The Lambda Literary Award for Transgender Literature is an annual literary award, presented by the Lambda Literary Foundation, that awards works of transgender literature.

Awards are granted based on literary merit and transgender content, and therefore, the writer may be cisgender. The award can be separated into three categories: transgender fiction, transgender nonfiction, and transgender poetry.
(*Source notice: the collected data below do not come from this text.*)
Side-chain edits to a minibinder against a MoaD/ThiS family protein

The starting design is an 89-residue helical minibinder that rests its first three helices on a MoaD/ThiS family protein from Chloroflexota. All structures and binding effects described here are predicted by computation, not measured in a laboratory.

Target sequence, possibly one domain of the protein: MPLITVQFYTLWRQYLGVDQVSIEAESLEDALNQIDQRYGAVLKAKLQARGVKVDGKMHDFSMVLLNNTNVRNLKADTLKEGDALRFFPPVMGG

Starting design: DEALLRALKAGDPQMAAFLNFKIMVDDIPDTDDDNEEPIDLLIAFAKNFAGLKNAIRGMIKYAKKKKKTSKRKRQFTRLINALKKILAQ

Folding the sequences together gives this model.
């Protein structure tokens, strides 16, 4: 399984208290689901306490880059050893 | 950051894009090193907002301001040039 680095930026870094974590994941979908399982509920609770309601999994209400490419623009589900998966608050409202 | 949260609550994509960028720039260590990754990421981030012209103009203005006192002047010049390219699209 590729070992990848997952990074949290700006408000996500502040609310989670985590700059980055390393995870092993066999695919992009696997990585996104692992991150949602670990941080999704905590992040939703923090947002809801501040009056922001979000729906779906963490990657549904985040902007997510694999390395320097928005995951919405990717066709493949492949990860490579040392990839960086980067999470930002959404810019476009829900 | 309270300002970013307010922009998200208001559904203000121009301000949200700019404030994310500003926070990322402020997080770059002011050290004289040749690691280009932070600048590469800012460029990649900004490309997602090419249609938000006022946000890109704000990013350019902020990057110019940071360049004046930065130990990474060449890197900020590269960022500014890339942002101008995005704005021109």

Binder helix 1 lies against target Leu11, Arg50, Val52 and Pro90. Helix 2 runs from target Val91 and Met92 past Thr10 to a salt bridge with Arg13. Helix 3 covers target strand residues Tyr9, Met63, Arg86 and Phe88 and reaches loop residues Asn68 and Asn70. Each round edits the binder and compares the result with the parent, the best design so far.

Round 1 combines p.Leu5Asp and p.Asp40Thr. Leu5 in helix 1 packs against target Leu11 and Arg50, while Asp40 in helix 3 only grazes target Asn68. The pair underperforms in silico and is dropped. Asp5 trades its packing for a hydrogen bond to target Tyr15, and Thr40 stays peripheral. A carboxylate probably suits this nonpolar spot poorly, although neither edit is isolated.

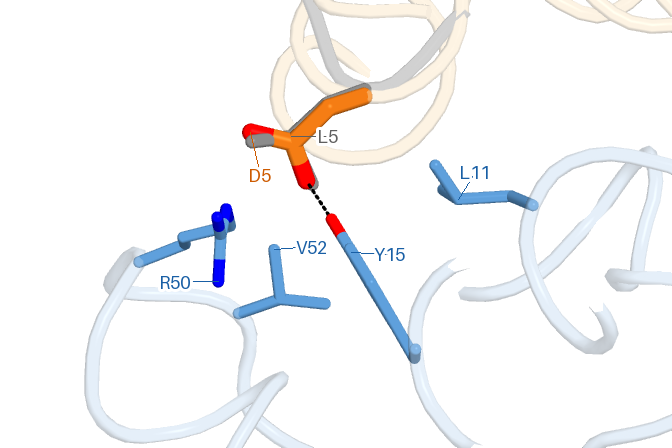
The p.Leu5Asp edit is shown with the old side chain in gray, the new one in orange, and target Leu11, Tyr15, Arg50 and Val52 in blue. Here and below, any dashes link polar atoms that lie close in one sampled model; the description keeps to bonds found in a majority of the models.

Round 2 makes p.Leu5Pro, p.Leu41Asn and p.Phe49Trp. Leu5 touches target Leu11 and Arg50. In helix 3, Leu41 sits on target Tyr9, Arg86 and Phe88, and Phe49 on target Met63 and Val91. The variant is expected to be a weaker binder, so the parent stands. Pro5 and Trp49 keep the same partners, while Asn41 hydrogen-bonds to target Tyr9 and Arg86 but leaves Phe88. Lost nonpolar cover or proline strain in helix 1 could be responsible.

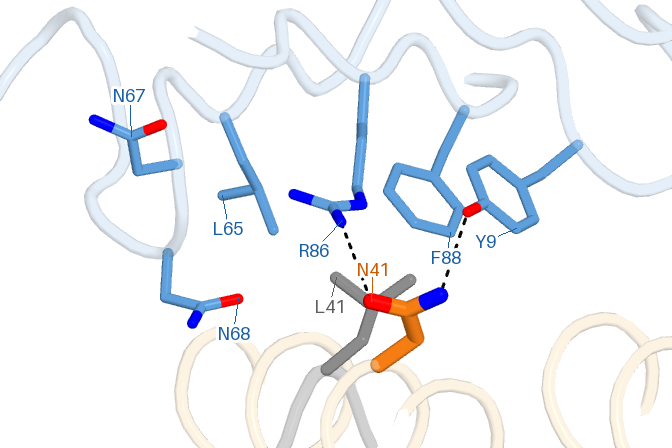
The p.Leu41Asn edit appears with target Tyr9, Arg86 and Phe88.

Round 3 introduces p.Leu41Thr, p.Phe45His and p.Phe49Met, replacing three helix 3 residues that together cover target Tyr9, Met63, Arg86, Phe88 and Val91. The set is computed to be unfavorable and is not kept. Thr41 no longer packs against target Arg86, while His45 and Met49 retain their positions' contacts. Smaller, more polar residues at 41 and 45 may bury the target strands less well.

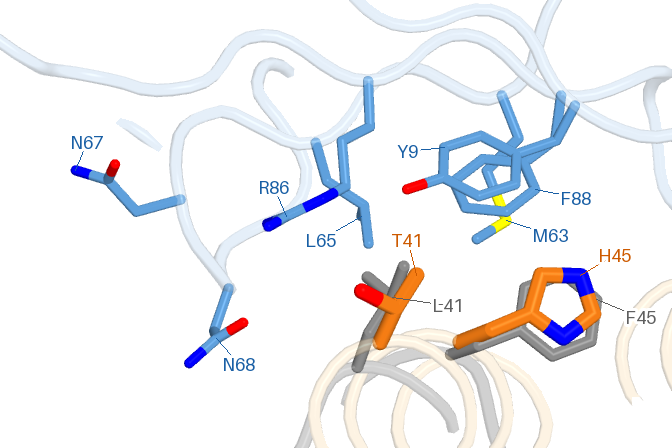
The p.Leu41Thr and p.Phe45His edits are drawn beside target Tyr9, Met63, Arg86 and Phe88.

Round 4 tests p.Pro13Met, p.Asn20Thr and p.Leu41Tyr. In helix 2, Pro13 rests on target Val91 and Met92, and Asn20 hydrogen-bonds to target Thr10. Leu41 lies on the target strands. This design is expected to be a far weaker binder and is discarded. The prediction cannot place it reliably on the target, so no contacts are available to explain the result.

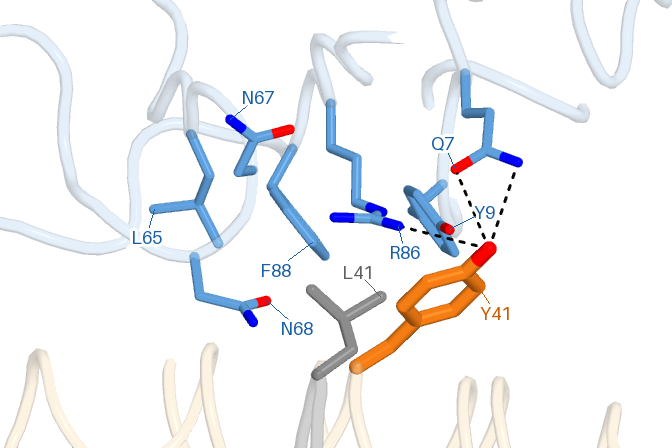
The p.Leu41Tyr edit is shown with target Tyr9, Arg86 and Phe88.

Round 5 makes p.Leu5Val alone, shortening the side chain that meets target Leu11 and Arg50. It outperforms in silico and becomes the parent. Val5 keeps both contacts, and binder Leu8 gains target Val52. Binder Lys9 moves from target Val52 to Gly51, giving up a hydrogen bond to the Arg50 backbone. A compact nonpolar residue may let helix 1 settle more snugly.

Early iterations of the award were defined through broader categories: bisexual/transgender literature, transgender/genderqueer literature, and transgender literature.

== Criteria ==

=== Transgender fiction ===
The award for transgender fiction recognizes "[n]ovels, novellas, short story collections, and anthologies with prominent ... trans characters and/or content of strong significance to the ... trans communities." The list "[m]ay include historical novels, comics, cross-genre works of fiction, humor, and other styles of fiction."

=== Transgender nonfiction ===
The award for transgender nonfiction recognizes "[n]onfiction works with content of strong significance to members of the ... trans communities," including "a wide range of subjects for the general or academic reader."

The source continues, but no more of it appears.